In any new world economic order, the United States has an important role to play, said the visiting Brown. “You are the most successful economic power of the century. You have the most innovative technologies and entrepreneurs the world has ever seen.”

He also praised the United States for its vision of a Marshall Plan to revitalize Europe after World War II, and for its early advocacy of global entities such as the International Monetary Fund and the World Bank.

Why not dream big again? “During my lifetime, things that I thought impossible have actually happened,” said Brown, who listed the collapse of apartheid in South Africa, the end to the Cold War, and the return of self-determining nations throughout Europe.

“We can fashion a global cooperation that is far stronger and far deeper than anything we’ve had before,” he said.

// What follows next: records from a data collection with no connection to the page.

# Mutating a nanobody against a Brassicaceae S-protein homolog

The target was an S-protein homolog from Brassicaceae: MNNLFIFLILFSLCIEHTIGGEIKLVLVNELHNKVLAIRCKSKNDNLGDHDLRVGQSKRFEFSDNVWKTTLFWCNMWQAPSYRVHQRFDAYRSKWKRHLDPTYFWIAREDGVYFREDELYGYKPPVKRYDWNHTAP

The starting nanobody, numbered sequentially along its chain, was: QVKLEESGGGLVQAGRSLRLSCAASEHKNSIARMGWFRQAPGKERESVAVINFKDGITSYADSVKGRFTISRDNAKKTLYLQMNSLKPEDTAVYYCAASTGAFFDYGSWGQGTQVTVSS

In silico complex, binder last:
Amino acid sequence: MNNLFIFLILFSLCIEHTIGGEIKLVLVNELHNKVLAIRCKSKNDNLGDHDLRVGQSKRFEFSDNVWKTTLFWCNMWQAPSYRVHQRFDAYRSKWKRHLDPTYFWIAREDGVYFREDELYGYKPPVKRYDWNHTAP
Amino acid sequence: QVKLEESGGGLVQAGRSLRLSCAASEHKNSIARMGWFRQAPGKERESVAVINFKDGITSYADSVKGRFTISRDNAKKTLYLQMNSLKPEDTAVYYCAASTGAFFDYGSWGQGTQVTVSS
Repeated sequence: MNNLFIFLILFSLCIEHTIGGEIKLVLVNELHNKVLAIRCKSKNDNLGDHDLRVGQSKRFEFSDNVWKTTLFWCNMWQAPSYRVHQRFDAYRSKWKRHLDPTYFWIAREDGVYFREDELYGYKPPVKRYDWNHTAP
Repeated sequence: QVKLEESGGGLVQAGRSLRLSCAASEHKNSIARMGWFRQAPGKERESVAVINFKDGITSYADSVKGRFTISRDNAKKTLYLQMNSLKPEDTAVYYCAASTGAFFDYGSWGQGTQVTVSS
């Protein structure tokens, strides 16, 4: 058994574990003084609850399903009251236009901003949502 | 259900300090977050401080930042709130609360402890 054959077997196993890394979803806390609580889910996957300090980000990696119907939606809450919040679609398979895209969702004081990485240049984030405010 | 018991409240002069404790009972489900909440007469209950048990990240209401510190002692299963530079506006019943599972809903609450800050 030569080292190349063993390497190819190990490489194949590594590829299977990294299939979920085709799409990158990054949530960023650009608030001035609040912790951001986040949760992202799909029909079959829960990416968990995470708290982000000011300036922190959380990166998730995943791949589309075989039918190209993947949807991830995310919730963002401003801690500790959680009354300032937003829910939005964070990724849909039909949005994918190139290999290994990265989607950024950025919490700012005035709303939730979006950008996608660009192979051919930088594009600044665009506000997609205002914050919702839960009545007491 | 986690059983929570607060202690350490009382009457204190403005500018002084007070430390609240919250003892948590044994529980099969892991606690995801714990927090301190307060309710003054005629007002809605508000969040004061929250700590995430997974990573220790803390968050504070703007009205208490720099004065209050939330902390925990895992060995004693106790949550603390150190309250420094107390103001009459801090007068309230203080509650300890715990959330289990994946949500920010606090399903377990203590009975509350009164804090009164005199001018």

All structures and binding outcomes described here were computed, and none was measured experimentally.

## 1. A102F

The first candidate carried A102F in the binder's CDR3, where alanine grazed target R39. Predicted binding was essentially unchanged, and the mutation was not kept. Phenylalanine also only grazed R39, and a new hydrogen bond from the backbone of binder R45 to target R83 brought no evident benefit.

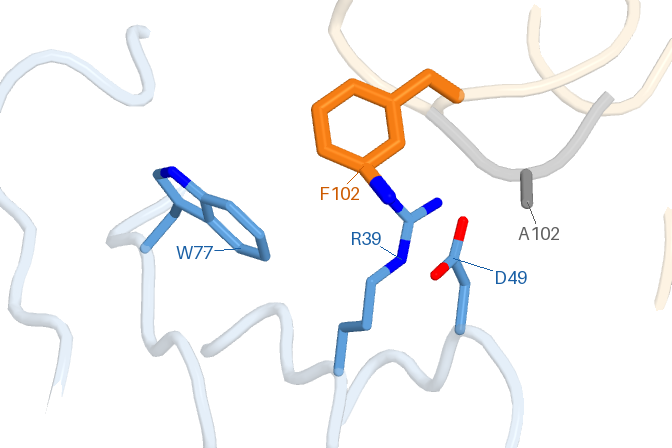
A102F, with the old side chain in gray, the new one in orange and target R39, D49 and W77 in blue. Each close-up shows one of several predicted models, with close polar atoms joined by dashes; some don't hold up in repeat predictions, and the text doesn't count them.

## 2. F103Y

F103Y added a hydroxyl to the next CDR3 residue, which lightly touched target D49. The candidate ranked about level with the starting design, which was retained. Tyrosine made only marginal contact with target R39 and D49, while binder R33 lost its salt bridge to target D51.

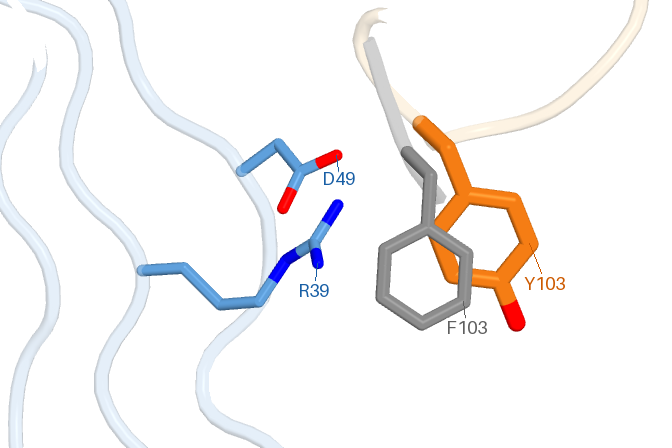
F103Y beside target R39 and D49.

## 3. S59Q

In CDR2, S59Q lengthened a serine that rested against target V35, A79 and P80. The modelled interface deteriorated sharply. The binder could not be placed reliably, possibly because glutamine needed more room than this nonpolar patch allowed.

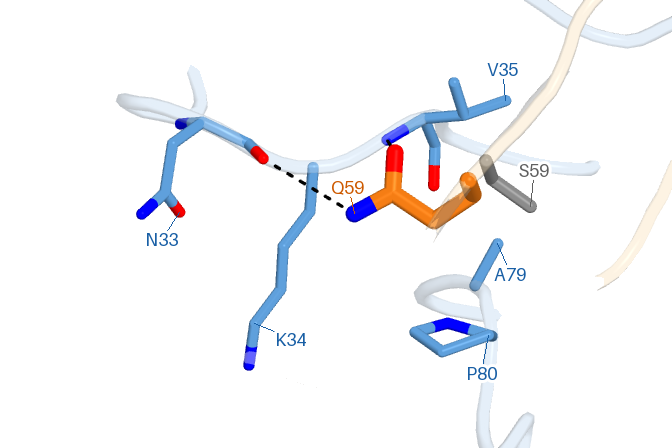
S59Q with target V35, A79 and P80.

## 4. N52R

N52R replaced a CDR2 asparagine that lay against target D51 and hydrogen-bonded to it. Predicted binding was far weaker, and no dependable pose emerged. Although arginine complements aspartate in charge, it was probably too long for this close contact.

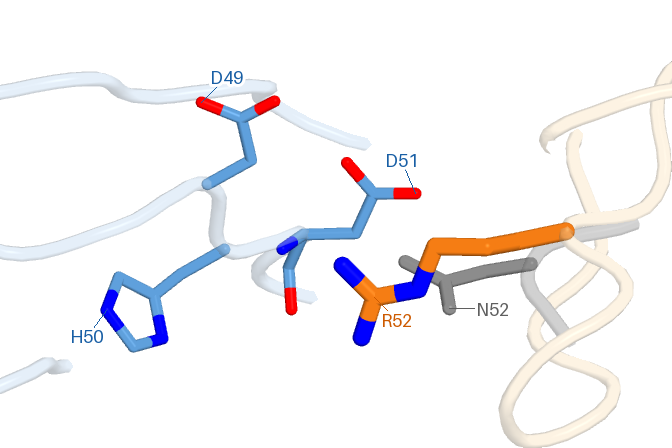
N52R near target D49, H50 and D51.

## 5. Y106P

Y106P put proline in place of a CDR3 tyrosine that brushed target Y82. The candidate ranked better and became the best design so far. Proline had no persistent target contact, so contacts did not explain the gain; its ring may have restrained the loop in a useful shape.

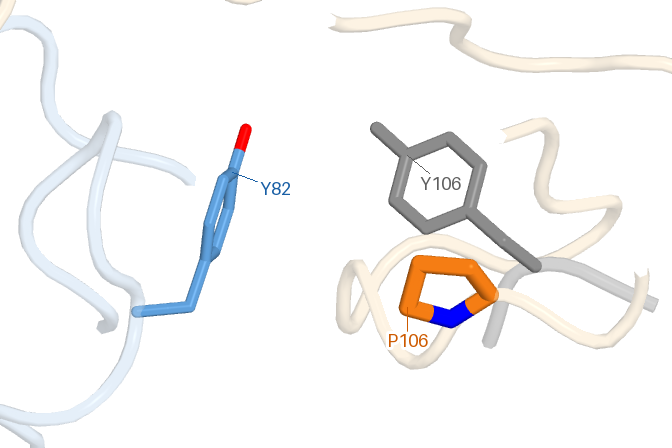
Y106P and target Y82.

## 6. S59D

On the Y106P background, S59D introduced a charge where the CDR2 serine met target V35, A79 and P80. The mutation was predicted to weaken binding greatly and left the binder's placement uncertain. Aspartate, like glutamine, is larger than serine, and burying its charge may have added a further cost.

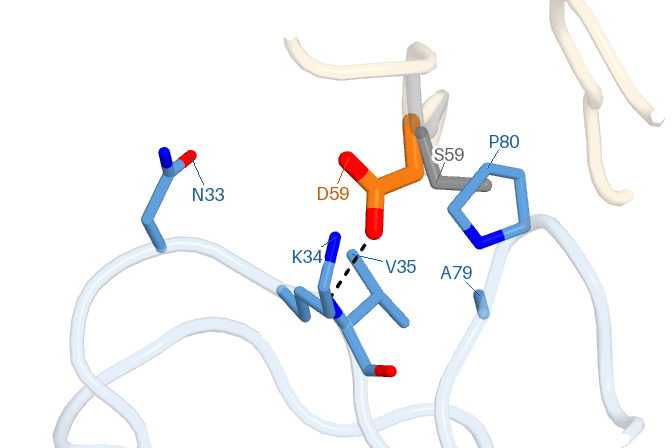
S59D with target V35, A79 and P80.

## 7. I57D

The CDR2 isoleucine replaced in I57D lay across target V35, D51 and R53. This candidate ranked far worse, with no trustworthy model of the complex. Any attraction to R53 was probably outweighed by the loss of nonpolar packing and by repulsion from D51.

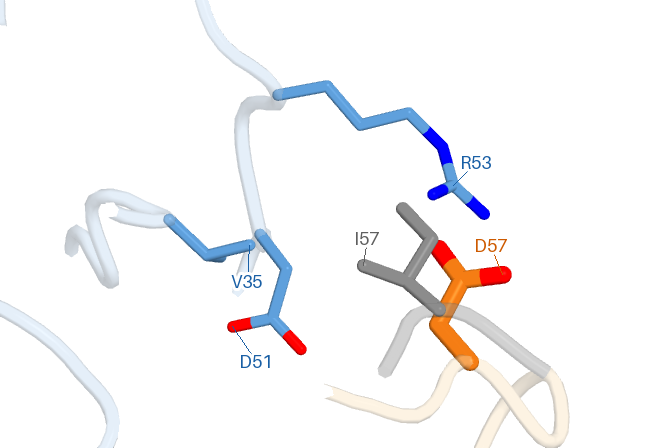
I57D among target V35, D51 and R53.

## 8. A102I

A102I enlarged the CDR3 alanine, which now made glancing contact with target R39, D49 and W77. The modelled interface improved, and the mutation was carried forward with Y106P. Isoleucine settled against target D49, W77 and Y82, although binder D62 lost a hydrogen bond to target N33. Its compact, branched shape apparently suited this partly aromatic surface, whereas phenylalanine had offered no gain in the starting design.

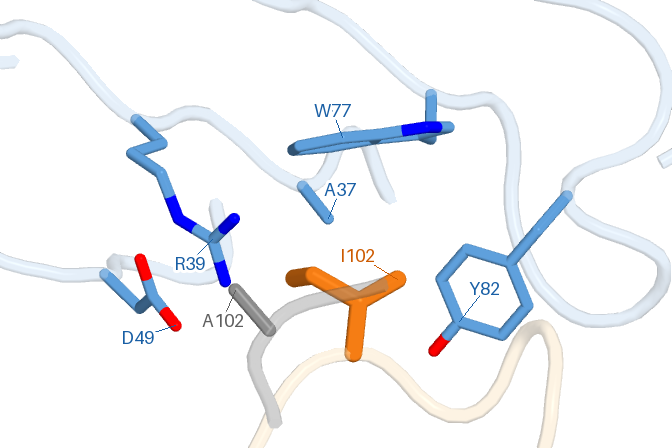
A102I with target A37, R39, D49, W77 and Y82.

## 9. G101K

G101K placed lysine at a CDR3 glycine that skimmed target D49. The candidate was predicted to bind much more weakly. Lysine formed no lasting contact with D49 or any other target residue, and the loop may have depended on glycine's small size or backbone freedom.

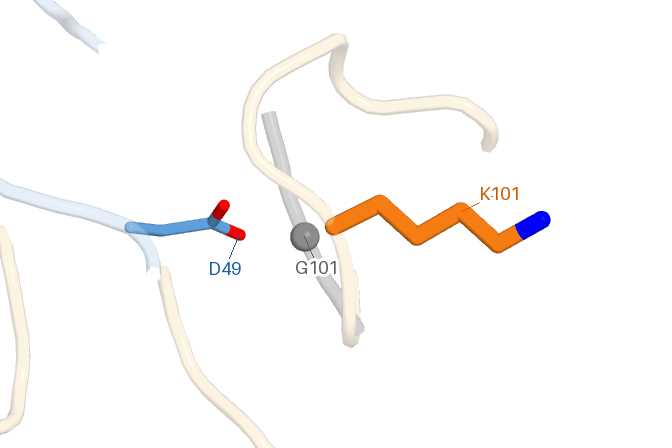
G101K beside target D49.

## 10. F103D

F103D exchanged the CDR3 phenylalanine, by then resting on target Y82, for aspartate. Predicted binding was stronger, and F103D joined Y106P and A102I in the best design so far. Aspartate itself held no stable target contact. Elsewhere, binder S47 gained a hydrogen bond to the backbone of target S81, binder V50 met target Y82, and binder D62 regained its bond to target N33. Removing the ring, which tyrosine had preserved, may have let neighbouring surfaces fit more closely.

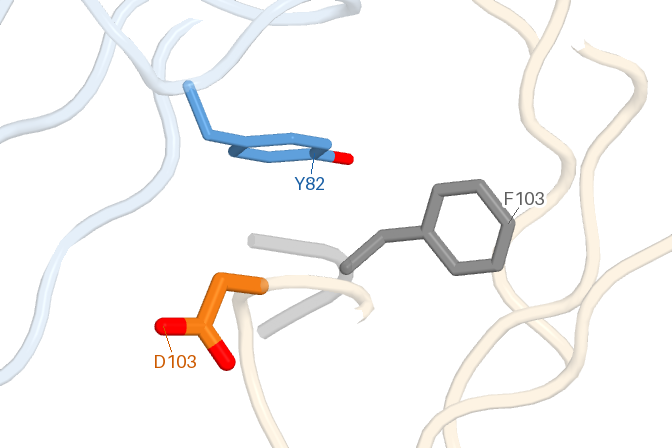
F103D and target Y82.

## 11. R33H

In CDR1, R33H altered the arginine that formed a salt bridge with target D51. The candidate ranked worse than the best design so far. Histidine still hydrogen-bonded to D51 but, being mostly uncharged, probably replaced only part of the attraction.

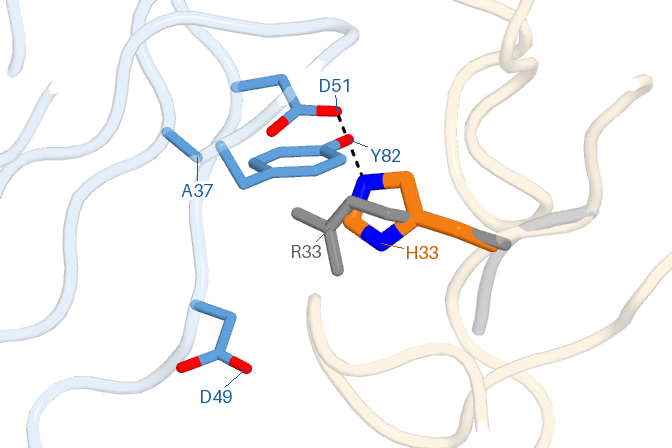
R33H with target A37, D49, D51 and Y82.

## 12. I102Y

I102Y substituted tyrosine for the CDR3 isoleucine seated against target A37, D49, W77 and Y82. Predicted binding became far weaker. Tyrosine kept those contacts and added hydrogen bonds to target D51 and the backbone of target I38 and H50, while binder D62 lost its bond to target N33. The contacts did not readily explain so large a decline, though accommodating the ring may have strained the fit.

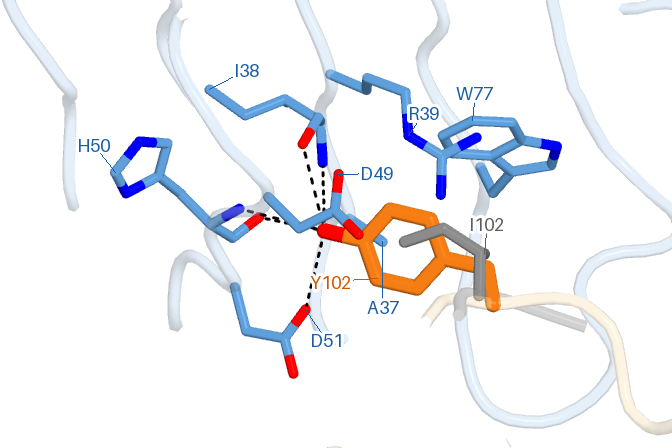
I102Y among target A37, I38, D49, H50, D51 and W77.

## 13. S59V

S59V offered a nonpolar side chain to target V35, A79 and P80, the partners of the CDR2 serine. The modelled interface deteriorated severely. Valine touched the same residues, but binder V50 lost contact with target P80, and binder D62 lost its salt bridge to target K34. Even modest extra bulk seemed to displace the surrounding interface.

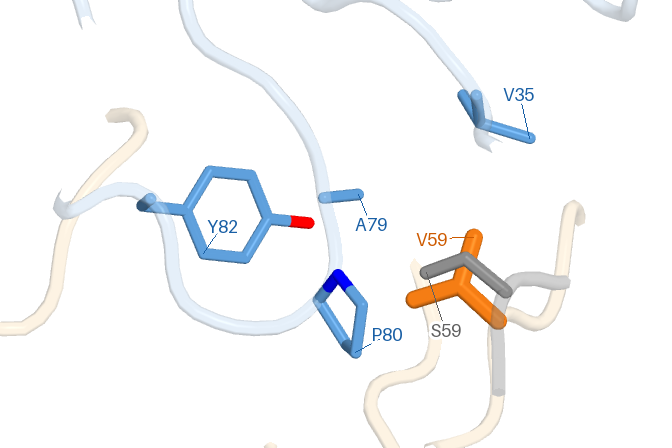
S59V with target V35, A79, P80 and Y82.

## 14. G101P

Brown spent much of his week at Harvard meeting with students. He ate pizza with 50 freshmen and spoke to the Harvard College British Club, the Harvard International Relations Council, and the Woodbridge International Society.

Brown, a one-time university lecturer who has a Ph.D. in history from the University of Edinburgh in his native Scotland, clearly relished his time with Harvard audiences. He called his home for a week “one of the greatest international universities of the world.”

A university is a place known for rationality, objectivity, and the pursuit of knowledge and truth, said Brown, “all the qualities you have to leave behind when you go into politics.”

He used his perspective as both a historian and as a recent resident of 10 Downing St. to illustrate “the very new age” the world is in today.

One 19th century predecessor as prime minister, Benjamin Disraeli, spent much of his time writing poetry. Another cared more for horse racing than for cabinet meetings.

But in 1929, Britain and many other nations received a shock of modernity in the guise of the Great Depression. “Our political systems were totally unprepared for these great events,” said Brown. “We were amateurs in a world of huge problems, huge challenges that had to be met.”

He quoted another prime minister, Winston Churchill, who said of the 1930s, “We were resolved to be irresolute, we were adamant for drift … We were all-powerful for impotence.”

There is no time for drift today either, said Brown, in this “totally new world” beset with deep problems. “We need new policies and new institutions and new ways of doing things.”